## Activity
Copy only what lies from the line containing "## 4. p.Leu65Met" through the line containing "Tyr21, on strand" in the entries below, keeping both end lines exact and dropping every picture.

## Listed records
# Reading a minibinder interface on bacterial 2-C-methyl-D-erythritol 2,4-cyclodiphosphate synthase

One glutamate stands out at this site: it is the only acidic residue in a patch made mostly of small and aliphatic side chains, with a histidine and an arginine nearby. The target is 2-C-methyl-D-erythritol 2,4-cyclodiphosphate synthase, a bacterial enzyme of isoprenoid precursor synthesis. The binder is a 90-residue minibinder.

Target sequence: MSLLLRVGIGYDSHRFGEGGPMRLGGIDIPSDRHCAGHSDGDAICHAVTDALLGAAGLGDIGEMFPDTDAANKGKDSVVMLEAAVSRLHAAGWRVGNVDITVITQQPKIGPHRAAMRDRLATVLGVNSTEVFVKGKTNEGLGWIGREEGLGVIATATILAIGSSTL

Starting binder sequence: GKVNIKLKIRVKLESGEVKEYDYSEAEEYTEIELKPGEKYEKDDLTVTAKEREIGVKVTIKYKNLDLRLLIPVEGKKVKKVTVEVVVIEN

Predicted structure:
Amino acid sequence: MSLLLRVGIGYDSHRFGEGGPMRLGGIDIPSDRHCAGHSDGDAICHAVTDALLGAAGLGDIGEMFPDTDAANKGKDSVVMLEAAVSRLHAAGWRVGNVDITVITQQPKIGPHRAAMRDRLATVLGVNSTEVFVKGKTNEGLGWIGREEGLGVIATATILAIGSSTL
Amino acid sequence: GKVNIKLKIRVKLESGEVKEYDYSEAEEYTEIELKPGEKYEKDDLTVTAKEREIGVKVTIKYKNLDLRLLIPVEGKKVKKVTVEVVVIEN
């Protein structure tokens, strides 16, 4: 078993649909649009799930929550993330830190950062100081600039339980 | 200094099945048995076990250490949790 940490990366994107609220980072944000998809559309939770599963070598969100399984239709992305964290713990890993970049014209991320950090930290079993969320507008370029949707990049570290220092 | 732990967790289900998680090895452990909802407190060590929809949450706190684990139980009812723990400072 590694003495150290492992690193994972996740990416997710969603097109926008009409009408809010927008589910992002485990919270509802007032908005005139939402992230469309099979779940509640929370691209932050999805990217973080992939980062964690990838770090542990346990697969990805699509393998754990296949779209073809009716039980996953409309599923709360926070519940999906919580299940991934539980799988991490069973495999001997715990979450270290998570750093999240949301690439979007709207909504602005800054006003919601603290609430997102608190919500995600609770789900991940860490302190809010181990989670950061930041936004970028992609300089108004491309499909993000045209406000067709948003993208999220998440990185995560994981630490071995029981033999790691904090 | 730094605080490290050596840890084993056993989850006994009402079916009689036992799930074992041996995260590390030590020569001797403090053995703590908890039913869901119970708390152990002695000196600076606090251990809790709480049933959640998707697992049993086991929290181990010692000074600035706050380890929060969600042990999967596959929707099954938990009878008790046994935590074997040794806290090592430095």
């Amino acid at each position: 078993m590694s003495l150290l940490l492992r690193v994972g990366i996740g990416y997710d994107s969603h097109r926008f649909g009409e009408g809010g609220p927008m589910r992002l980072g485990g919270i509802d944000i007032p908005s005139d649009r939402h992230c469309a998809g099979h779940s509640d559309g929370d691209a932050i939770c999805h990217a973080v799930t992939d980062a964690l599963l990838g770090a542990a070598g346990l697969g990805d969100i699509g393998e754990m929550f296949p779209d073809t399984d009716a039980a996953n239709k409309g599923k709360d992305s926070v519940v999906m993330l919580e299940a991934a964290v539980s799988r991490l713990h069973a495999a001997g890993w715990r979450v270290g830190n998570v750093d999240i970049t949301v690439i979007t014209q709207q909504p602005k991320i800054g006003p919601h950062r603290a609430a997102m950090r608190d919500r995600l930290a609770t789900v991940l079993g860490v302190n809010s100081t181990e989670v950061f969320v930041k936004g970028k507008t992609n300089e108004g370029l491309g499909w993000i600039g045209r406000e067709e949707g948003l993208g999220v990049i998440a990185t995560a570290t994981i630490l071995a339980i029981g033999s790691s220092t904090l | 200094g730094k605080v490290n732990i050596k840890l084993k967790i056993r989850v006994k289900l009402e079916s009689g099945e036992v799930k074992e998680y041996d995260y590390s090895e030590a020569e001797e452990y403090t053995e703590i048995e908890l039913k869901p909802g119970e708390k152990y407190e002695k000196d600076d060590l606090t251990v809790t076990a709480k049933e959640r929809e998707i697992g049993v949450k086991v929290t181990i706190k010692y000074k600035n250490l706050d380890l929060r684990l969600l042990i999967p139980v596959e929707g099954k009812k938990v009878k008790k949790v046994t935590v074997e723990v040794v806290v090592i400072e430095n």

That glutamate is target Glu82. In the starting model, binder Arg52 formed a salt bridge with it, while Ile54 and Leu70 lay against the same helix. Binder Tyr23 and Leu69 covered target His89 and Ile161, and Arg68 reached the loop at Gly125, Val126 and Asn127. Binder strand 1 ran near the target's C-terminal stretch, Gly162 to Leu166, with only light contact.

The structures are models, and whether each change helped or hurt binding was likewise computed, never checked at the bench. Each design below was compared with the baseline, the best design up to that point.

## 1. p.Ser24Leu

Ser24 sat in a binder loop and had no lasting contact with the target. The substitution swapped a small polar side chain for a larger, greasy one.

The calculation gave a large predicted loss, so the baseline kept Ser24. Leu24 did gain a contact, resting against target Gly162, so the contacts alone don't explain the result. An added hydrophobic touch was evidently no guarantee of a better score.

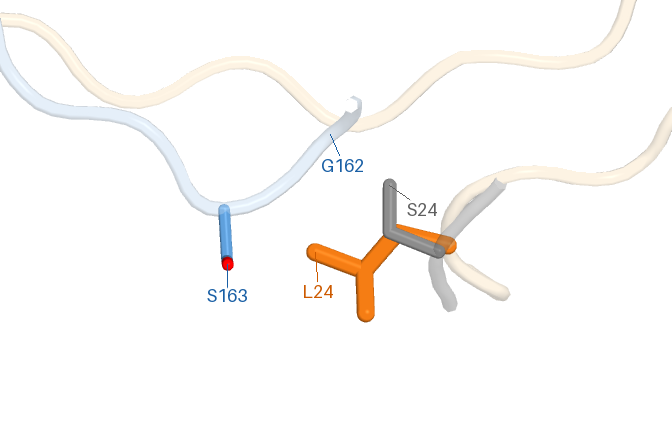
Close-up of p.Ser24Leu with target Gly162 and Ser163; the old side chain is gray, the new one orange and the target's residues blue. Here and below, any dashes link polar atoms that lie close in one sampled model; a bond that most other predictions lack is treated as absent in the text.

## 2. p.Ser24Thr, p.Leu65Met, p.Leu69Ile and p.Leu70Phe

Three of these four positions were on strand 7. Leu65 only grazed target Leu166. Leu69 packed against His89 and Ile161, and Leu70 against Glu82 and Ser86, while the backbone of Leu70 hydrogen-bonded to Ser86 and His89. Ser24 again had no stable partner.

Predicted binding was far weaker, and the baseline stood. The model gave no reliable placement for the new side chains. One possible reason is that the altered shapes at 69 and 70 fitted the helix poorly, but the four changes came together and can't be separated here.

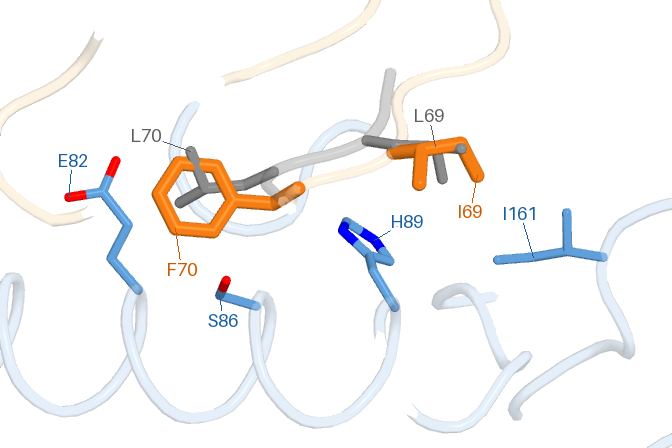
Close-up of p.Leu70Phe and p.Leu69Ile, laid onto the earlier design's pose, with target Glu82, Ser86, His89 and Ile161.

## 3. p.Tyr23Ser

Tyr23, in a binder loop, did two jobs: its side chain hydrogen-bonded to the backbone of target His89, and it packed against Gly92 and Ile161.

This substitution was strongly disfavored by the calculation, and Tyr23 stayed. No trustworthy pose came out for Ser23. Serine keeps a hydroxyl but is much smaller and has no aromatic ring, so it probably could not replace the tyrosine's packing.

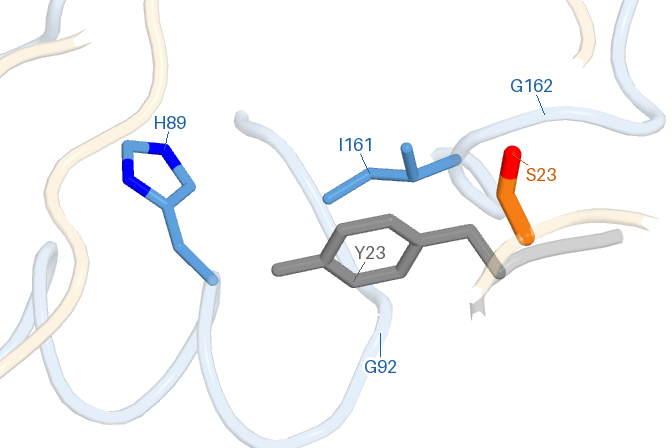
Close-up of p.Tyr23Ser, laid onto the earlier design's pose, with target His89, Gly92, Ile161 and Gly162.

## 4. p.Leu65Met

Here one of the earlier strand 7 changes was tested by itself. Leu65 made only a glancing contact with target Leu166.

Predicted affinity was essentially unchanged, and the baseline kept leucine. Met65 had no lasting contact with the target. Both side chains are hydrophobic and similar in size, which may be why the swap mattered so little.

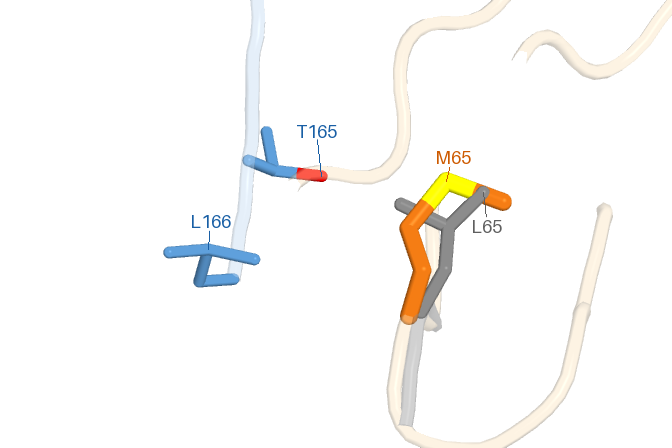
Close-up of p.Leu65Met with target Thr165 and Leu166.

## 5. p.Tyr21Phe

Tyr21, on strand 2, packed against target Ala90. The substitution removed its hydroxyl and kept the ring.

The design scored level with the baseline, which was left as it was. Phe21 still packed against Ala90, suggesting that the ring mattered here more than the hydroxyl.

## Answer below
## 4. p.Leu65Met

Here one of the earlier strand 7 changes was tested by itself. Leu65 made only a glancing contact with target Leu166.

Predicted affinity was essentially unchanged, and the baseline kept leucine. Met65 had no lasting contact with the target. Both side chains are hydrophobic and similar in size, which may be why the swap mattered so little.

Close-up of p.Leu65Met with target Thr165 and Leu166.

## 5. p.Tyr21Phe

Tyr21, on strand 2, packed against target Ala90. The substitution removed its hydroxyl and kept the ring.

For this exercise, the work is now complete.